◆ THE PROBLEM
Check each line of the records below and collect those holding "model".

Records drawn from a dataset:
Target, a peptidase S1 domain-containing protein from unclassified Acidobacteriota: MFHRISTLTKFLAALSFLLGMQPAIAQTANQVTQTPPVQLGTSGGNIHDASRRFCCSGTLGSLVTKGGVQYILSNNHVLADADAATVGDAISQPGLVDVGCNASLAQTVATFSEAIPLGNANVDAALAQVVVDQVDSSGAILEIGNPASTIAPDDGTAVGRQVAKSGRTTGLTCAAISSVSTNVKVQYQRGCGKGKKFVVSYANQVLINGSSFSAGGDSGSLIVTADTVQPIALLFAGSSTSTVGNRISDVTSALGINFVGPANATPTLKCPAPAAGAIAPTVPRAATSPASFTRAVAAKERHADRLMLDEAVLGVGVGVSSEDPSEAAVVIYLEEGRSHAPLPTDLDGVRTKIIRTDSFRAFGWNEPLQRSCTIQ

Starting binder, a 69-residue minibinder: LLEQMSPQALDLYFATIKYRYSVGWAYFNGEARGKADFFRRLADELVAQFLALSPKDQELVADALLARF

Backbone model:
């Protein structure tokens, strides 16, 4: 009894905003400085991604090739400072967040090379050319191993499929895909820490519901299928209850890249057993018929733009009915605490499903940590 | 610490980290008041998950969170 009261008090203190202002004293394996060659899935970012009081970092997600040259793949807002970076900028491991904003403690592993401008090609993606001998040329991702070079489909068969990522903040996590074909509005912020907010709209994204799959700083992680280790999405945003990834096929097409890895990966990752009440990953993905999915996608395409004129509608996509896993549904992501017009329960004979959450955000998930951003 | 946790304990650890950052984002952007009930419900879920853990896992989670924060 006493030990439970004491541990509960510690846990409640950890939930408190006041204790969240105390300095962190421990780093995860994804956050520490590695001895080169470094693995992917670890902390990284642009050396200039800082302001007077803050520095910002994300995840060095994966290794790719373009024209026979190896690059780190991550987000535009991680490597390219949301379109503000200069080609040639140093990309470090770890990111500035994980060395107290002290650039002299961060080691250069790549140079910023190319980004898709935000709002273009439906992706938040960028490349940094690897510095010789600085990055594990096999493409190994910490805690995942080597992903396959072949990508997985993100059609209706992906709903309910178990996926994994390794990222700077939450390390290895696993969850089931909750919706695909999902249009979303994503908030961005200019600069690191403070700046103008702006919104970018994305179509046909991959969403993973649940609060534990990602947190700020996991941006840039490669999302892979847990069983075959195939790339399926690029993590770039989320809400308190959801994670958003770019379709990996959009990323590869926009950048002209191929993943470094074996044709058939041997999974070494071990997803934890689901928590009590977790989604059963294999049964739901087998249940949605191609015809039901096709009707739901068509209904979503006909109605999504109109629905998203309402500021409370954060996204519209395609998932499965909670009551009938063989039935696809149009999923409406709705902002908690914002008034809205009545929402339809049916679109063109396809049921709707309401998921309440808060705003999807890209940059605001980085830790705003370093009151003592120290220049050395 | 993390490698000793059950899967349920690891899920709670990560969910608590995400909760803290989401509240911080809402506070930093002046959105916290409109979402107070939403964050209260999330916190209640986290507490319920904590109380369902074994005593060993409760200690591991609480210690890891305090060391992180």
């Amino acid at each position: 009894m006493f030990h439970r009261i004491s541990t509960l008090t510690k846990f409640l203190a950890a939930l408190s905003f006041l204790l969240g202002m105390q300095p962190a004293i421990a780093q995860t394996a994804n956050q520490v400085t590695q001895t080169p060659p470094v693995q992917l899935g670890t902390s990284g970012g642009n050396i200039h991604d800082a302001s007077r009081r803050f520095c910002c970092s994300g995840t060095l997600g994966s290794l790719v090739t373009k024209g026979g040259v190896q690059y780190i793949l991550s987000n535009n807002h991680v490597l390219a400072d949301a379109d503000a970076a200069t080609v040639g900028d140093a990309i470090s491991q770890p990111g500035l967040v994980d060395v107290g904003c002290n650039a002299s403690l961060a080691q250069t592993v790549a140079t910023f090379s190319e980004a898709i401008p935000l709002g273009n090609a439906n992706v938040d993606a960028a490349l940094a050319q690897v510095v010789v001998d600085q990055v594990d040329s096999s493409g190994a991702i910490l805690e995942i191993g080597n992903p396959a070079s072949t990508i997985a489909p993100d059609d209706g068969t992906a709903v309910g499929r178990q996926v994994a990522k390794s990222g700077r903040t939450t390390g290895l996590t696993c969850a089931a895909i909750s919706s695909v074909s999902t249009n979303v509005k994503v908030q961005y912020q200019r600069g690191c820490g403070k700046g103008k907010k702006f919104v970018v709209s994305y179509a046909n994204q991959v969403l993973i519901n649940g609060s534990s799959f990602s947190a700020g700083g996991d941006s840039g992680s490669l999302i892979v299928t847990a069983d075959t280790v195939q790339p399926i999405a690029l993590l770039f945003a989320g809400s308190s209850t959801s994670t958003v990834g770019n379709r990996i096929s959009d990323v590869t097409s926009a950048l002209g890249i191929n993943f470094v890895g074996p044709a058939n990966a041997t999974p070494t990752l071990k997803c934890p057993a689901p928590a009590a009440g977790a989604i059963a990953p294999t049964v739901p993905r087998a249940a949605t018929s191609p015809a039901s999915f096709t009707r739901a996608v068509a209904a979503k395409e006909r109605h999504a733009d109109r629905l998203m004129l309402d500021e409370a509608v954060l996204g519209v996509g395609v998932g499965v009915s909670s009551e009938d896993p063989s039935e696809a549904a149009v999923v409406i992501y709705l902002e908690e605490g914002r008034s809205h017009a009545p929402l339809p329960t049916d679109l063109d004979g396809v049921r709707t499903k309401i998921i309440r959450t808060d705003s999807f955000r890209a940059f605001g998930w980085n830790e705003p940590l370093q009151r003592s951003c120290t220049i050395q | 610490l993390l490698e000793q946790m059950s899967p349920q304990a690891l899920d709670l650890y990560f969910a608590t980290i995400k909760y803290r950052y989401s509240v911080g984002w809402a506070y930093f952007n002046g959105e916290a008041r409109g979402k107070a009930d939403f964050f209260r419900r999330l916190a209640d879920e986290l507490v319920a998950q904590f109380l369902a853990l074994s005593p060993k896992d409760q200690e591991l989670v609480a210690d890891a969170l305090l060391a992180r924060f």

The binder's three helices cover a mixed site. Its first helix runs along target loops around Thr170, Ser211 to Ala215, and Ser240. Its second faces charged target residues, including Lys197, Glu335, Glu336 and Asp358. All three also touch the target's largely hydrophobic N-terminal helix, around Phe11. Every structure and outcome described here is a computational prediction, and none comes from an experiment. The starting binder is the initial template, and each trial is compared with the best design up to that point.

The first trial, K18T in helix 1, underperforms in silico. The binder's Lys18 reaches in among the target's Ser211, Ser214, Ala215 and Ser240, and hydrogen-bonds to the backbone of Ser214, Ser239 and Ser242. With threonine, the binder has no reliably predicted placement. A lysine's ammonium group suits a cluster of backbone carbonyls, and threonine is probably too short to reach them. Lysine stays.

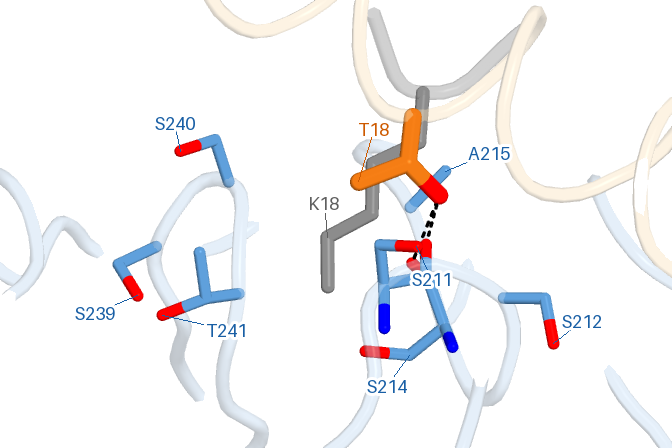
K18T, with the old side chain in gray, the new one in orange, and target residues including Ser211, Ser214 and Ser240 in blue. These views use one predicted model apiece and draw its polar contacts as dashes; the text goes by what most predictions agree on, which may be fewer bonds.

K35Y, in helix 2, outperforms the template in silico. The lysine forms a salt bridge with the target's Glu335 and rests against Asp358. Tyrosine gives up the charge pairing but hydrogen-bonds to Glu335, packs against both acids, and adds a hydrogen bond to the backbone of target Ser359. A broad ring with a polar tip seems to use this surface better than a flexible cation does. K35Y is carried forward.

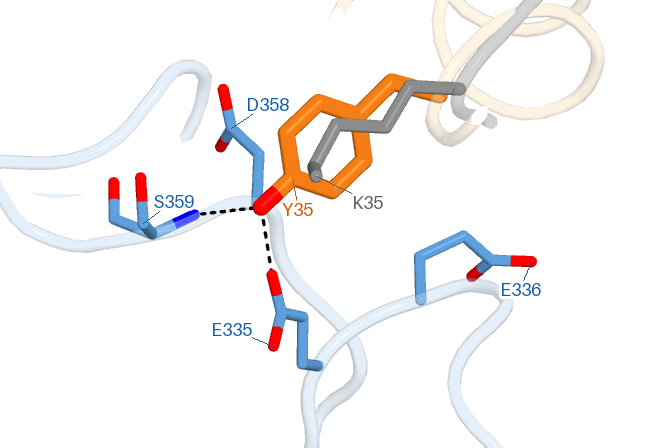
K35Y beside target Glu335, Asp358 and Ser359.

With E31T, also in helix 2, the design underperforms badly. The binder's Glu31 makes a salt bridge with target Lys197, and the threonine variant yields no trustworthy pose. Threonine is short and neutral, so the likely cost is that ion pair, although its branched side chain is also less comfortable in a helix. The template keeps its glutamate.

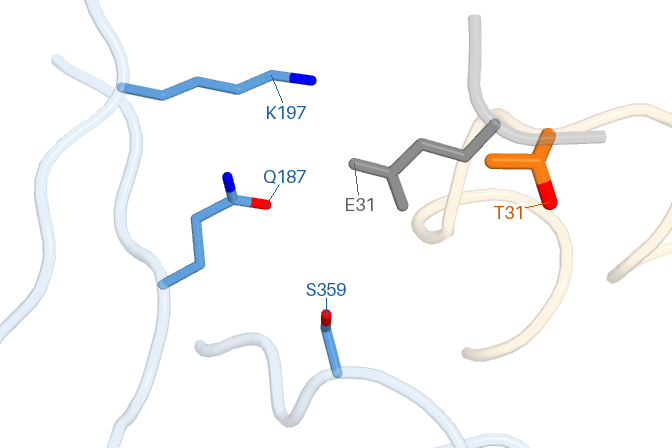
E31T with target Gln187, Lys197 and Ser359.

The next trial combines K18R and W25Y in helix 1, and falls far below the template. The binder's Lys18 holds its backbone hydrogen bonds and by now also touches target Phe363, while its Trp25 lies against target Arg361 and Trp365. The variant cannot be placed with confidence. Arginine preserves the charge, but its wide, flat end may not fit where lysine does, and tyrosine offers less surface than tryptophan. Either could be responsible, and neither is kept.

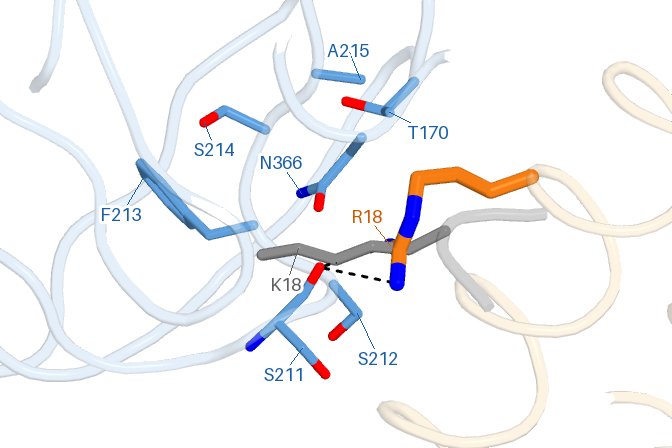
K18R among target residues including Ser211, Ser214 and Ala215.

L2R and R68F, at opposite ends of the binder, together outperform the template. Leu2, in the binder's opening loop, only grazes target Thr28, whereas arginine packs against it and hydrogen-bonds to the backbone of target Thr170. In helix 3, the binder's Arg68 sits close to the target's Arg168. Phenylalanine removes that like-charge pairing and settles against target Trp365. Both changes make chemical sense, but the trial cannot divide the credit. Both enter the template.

◆ SOLVED EXERCISE
Backbone model:
K18T, with the old side chain in gray, the new one in orange, and target residues including Ser211, Ser214 and Ser240 in blue. These views use one predicted model apiece and draw its polar contacts as dashes; the text goes by what most predictions agree on, which may be fewer bonds.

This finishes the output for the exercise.